Like Marathon, many alchemists from that period marketed that they have been on the cusp of a breakthrough, in keeping with Principe. They wrote to kings and queens asking for an funding of their laboratory, or for a gold pattern to kick-start the endeavor. Within the fifteenth century, King Henry IV banned the observe as a result of he was apprehensive about alchemical advances undermining gold foreign money. That’s a theoretical consideration in the present day too. However fusion appears unlikely to devalue anybody’s stockpile: Rutkowski estimates {that a} single reactor may produce simply a few tons of gold per 12 months—price greater than $200 million, however nonetheless a far cry from the three,000-plus tons which might be mined yearly, to not point out that any gold produced by fusion could be considerably radioactive and would take about 15 years to be thought-about secure.
The historical past of alchemy is replete with tales of dashed hopes and doubtful boasts. In 1782, a British chemist named James Value, like Marathon, claimed that he may flip mercury into gold, although he professed doing it with mysterious powders somewhat than nuclear power. After being repeatedly challenged to duplicate his experiment, he agreed to placed on a public demonstration. However as a substitute, when the time got here, he drank a vial of poison and died in entrance of the three witnesses who confirmed up. Within the early twentieth century, Rudolph Hunter, an engineer and inventor, was deemed a “fashionable Midas” after claiming he was set to construct a manufacturing unit that would produce hundreds of {dollars}’ price of gold a day through the use of ideas he had realized from learning the solar. He handed away earlier than proving his idea.

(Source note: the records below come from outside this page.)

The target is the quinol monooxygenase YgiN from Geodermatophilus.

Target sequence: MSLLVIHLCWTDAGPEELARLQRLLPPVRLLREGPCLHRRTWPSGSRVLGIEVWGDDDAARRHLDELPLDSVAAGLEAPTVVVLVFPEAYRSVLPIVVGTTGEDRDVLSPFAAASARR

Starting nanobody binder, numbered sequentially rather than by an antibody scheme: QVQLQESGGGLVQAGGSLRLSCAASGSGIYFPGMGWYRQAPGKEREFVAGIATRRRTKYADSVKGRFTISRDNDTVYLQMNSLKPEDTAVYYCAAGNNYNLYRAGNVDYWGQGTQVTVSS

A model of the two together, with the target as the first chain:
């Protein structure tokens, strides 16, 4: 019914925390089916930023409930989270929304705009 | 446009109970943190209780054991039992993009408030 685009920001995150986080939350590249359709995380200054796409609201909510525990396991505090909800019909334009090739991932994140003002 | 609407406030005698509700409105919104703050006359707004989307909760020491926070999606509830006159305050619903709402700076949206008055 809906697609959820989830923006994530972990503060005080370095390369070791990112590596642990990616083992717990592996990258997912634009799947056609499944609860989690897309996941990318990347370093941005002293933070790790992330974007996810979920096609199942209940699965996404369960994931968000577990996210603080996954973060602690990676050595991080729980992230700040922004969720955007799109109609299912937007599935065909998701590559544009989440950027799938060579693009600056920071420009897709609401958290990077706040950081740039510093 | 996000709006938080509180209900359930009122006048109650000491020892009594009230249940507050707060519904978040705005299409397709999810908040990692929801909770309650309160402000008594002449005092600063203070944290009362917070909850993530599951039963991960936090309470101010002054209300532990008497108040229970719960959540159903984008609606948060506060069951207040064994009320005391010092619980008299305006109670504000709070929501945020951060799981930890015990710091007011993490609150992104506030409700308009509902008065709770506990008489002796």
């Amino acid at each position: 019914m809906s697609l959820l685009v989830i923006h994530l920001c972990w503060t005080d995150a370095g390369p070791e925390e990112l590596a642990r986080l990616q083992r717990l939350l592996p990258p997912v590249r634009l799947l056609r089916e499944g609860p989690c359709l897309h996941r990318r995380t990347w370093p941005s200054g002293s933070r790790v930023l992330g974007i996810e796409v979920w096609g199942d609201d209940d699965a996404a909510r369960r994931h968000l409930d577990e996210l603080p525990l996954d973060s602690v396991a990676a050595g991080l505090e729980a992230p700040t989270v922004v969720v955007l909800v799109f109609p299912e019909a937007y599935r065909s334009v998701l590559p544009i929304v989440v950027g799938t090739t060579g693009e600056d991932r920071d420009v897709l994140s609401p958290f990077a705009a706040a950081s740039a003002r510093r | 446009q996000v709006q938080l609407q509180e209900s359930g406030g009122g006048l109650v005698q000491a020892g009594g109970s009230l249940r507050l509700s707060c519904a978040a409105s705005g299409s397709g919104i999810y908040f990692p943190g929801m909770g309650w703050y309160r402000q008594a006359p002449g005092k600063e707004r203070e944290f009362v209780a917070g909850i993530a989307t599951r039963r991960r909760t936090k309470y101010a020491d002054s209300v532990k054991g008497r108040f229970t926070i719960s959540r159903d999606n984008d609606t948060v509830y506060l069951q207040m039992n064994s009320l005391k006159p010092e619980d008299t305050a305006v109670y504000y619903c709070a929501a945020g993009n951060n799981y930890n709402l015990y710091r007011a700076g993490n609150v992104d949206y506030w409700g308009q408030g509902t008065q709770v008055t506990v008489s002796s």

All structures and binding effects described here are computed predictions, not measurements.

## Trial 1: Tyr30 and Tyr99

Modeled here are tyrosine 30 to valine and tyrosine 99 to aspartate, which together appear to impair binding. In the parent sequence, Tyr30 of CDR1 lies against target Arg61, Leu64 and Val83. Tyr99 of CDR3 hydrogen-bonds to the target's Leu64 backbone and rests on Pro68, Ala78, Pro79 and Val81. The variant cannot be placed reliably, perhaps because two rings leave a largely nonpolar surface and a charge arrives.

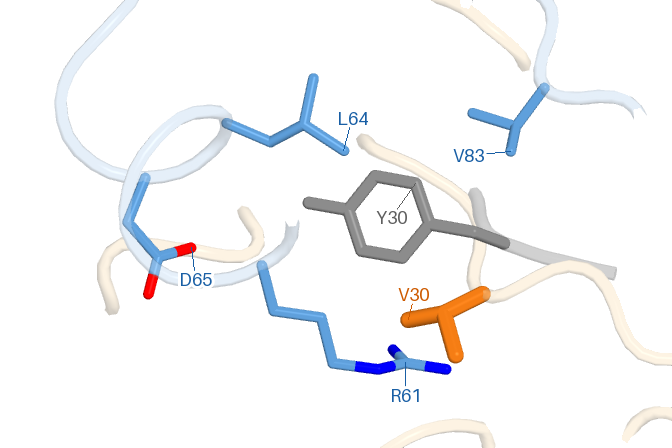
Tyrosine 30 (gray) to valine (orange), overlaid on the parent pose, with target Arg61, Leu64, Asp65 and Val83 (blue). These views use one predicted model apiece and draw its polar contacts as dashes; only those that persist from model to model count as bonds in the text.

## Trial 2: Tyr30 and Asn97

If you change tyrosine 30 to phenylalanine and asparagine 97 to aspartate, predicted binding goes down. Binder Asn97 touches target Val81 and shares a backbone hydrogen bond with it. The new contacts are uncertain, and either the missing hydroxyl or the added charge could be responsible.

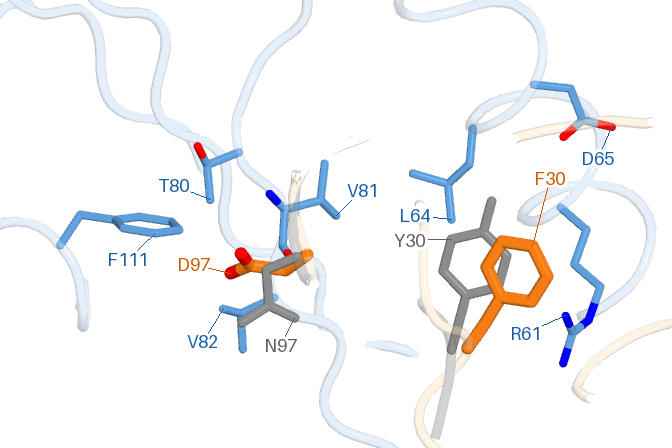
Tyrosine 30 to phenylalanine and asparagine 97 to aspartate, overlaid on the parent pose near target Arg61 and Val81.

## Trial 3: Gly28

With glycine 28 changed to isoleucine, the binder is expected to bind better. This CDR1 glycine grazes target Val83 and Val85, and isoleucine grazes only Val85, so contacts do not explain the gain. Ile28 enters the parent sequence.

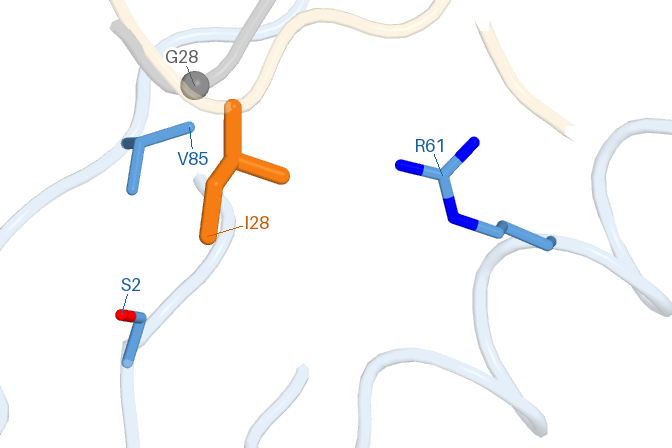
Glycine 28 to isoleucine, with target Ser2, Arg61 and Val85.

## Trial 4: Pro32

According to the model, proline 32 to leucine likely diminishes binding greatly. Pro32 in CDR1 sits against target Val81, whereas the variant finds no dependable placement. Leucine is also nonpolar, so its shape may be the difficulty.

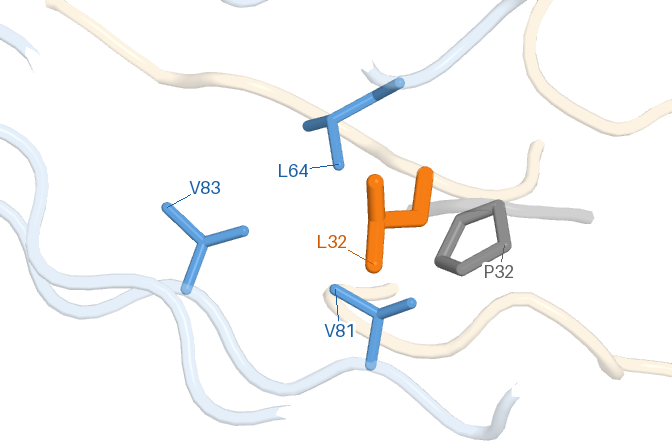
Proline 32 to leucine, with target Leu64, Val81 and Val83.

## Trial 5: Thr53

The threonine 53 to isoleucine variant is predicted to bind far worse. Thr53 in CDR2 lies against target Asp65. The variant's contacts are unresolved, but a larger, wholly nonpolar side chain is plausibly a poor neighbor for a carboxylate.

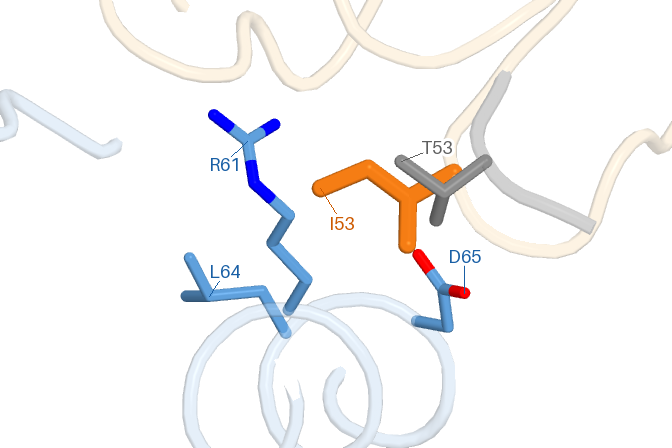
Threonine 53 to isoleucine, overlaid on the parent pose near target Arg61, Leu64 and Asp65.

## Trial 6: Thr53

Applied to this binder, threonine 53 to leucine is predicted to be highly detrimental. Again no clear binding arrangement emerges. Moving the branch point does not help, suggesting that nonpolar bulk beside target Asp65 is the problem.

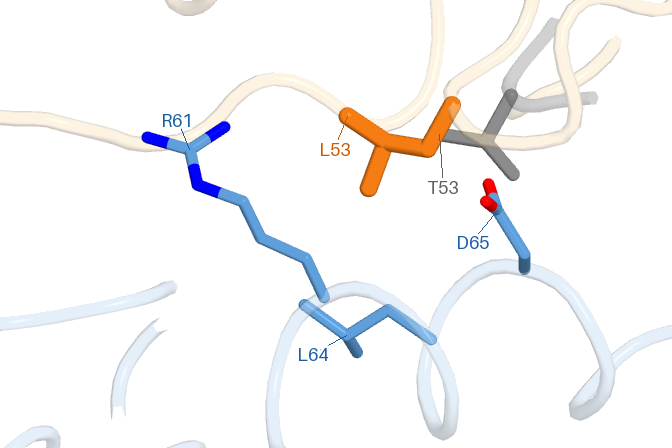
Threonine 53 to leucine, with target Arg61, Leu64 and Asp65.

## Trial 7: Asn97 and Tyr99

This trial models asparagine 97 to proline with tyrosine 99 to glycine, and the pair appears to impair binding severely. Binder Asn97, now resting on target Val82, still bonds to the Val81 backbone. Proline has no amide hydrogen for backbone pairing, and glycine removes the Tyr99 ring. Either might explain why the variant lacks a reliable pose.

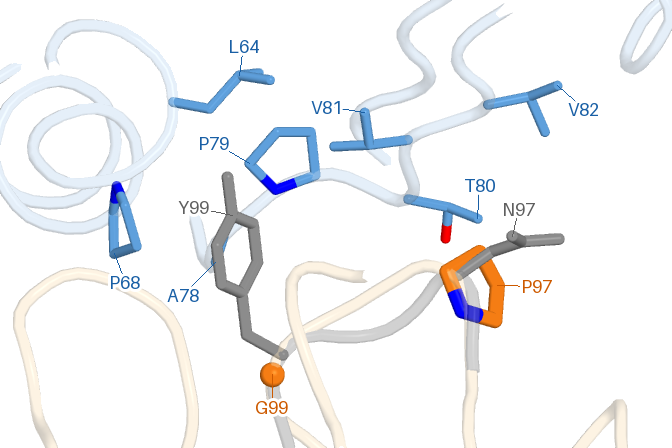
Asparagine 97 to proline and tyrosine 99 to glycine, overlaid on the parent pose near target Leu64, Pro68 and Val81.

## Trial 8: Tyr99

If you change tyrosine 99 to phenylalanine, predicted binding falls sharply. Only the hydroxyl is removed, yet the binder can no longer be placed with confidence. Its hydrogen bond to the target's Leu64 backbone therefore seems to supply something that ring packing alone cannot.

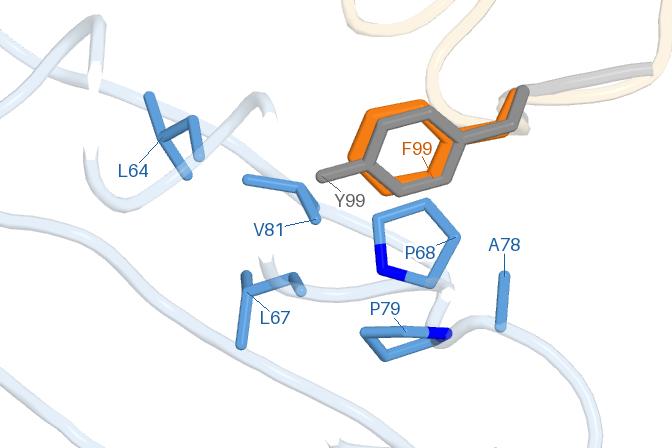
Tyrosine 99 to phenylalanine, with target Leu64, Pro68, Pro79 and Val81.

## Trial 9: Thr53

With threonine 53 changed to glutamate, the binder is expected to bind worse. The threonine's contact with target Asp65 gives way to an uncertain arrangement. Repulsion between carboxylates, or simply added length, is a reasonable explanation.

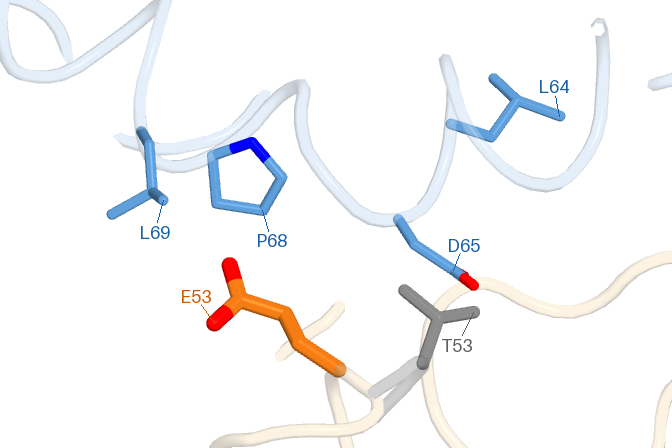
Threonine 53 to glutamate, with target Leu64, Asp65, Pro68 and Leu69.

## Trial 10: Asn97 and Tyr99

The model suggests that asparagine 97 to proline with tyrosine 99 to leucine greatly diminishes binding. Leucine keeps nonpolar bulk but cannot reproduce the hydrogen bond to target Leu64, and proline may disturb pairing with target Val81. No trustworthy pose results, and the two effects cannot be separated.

Not like these ill-fated efforts, Marathon’s plan has actual science behind it. If it really works, the achievement would mark the top of the alchemist’s quest, proof optimistic that humankind can alter the weather. However Rutkowski and firm aren’t pushed by the need for gold itself. As a substitute, they’re after a expertise that would assist sate the world’s ever-growing want for power—a prize that’s way more worthwhile and, for now, nonetheless simply out of attain.